Le principal motif de censure (partielle) du premier volet de la loi Hadopi était que les sanctions n'étaient pas prononcées par un juge, mais par une autorité administrative. Un point qu'a retenu le Conseil constitutionnel, estimant que dans la mesure où la suspension de l'abonnement à Internet constituait une entrave à la liberté d'expression et de communication, cette dernière ne pouvait être prononcée que par le pouvoir judiciaire.
Afin de répondre à cette objection, Hadopi 2 replace bien le juge au centre du processus de sanction, mais prévoit l'ordonnance pénale, un système simplifié que l'on n'utilise généralement que dans le cadre de délits où la culpabilité de l'accusé ne fait aucun doute (l'exemple typique étant une infraction au code de la route telle que l'alcoolémie, attestée par une mesure certifiée) tout en laissant toute latitude à ce dernier pour déposer un recours.
Pour les auteurs de la saisine, les actes de contrefaçon constituent un « contentieux dont la complexité commande le maintien de toutes les garanties procédurales » et ne sauraient être traités par une ordonnance pénale. « Les simples relevés d'adresses IP sont des éléments de preuve éminemment discutables et contestables qui se doivent d'être discutés dans le cadre d'une procédure contradictoire », insistent-ils.

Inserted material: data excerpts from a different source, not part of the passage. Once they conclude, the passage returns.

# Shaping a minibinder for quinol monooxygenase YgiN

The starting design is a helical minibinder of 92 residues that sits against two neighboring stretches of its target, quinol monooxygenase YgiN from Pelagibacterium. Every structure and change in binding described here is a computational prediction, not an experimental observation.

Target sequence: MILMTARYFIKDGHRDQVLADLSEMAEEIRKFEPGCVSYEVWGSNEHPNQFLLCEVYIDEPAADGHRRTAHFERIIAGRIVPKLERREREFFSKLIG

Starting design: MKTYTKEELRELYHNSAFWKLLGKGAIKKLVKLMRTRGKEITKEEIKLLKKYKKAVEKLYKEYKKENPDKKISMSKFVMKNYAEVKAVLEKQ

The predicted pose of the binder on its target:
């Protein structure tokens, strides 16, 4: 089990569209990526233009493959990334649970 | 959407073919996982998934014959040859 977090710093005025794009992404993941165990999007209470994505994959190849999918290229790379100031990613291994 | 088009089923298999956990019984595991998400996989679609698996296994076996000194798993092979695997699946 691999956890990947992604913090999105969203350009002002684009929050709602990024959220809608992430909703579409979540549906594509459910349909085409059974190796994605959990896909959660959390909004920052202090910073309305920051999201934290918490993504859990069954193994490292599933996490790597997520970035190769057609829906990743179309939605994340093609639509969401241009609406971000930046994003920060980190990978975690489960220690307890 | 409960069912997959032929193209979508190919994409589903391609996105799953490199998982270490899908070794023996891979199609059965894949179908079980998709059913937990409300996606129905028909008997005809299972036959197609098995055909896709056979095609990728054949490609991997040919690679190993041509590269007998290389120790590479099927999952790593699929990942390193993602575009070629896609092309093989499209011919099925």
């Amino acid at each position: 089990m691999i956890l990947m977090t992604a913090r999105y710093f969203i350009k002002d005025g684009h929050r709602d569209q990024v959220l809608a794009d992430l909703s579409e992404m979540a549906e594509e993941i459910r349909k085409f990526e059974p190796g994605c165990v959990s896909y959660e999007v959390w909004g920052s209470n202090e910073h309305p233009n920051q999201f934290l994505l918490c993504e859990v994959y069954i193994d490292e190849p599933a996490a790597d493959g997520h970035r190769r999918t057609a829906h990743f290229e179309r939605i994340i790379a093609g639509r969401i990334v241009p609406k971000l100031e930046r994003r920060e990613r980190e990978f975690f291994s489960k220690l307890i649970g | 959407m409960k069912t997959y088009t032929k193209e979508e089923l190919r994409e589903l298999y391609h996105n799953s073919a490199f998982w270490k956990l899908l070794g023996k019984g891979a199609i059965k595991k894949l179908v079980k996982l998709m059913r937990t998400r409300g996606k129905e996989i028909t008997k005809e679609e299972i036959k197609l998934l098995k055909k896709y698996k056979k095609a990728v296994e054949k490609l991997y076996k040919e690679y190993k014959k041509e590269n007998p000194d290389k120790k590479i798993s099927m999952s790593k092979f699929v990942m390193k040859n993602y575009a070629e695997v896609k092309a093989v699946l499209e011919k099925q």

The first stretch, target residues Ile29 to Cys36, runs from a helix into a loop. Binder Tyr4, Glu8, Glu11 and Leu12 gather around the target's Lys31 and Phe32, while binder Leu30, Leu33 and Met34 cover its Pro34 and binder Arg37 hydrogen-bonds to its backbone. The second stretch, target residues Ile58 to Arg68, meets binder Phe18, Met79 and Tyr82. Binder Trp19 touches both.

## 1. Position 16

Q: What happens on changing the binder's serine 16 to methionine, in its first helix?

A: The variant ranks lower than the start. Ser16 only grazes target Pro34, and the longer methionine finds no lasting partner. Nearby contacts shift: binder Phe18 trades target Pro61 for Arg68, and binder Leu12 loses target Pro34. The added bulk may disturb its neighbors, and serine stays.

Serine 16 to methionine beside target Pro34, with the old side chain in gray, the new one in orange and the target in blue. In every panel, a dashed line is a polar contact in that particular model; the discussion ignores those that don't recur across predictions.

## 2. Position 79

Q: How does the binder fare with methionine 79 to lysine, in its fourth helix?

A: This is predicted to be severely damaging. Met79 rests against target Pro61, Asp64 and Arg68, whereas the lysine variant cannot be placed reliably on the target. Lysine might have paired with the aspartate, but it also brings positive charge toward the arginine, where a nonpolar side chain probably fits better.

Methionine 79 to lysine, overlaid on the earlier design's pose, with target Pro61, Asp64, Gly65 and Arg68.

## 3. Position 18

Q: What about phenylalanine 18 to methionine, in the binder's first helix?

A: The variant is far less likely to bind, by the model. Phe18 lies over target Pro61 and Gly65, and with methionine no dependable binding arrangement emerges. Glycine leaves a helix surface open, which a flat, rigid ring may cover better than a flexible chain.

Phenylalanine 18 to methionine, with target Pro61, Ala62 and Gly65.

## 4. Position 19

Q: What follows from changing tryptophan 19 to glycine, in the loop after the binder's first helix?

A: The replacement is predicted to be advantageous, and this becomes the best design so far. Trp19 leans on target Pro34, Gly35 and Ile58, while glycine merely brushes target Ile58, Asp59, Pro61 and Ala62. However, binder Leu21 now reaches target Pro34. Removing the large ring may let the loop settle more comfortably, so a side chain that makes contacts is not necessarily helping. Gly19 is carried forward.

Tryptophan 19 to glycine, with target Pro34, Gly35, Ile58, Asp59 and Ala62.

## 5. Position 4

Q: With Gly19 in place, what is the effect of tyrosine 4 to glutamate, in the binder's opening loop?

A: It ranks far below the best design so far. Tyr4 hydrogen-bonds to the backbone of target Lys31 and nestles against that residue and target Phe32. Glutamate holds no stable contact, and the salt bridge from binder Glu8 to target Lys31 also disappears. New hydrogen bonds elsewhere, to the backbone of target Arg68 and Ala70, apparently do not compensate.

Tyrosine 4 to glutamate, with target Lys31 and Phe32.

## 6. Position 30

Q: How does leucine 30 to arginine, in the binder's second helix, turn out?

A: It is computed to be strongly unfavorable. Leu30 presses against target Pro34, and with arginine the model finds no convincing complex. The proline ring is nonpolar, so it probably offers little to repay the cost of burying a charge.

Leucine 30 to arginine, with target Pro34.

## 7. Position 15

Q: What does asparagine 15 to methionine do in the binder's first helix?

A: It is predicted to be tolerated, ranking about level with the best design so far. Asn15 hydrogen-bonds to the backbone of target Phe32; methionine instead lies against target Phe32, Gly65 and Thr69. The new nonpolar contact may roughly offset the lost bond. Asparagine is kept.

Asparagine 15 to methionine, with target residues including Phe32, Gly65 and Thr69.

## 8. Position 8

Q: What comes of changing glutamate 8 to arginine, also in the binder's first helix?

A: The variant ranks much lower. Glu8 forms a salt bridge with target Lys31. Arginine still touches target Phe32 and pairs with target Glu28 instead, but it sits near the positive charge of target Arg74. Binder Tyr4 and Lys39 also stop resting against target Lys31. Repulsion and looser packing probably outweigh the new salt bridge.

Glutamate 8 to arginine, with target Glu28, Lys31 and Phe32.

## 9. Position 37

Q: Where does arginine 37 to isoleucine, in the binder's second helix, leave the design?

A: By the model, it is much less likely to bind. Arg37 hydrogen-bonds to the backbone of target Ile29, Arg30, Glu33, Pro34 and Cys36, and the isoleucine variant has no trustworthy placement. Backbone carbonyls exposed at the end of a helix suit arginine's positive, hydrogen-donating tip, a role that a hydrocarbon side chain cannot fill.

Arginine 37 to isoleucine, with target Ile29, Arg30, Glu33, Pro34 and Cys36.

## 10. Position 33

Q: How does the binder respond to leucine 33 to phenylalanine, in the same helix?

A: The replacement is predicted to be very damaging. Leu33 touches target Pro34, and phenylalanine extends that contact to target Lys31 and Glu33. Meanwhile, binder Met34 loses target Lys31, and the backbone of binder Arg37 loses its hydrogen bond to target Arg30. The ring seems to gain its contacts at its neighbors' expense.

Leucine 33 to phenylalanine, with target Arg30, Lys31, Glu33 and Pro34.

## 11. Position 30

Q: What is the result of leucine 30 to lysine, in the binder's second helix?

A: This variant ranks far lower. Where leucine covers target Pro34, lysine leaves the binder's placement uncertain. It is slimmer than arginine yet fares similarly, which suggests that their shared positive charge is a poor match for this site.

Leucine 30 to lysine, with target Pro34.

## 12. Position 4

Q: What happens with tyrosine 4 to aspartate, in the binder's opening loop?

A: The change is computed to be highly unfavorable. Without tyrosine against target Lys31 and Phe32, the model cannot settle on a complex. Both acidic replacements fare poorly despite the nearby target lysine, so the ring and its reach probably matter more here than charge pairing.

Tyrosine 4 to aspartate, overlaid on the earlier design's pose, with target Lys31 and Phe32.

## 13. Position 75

Le recours invite par ailleurs le Conseil constitutionnel à se pencher sur la question de l'inégalité face à la sanction de suspension de l'abonnement à Internet, qui pourrait se révéler plus délicate à mettre en oeuvre dans les zones non dégroupées. « Dès lors, il est manifestement contraire au principe d'égalité devant la loi pénale d'établir une sanction dont la mise en œuvre ne sera pas la même sur l'ensemble du territoire national et dépendra des contingences techniques ».
Entre autres choses, la saisine réclame encore que soit supprimé l'article 7, qui propose que l'abonné suspendu continue à payer son forfait Internet, toujours au nom du principe d'égalité puisque le montant ne serait pas le même pour tout le monde. Elle dénonce également la possibilité qu'aura le juge de choisir entre deux délits (contrefaçon ou défaut de sécurisation de la ligne) alors qu'aucun critère précis ne régit la distinction entre les deux.
Au total, la censure de cinq des treize articles de la loi est demandée. Le Conseil constitutionnel les envisagera l'un après l'autre, et pourra choisir de laisser passer, ou autre contraire de censurer partiellement, voire totalement, les parties du texte qu'il estimera litigieuses. Il dispose d'un mois pour rendre son verdict. Un délai au terme duquel on saura si la loi Hadopi 2 entrera en vigueur, ou se verra au contraire vidée de tout ou partie de sa substance.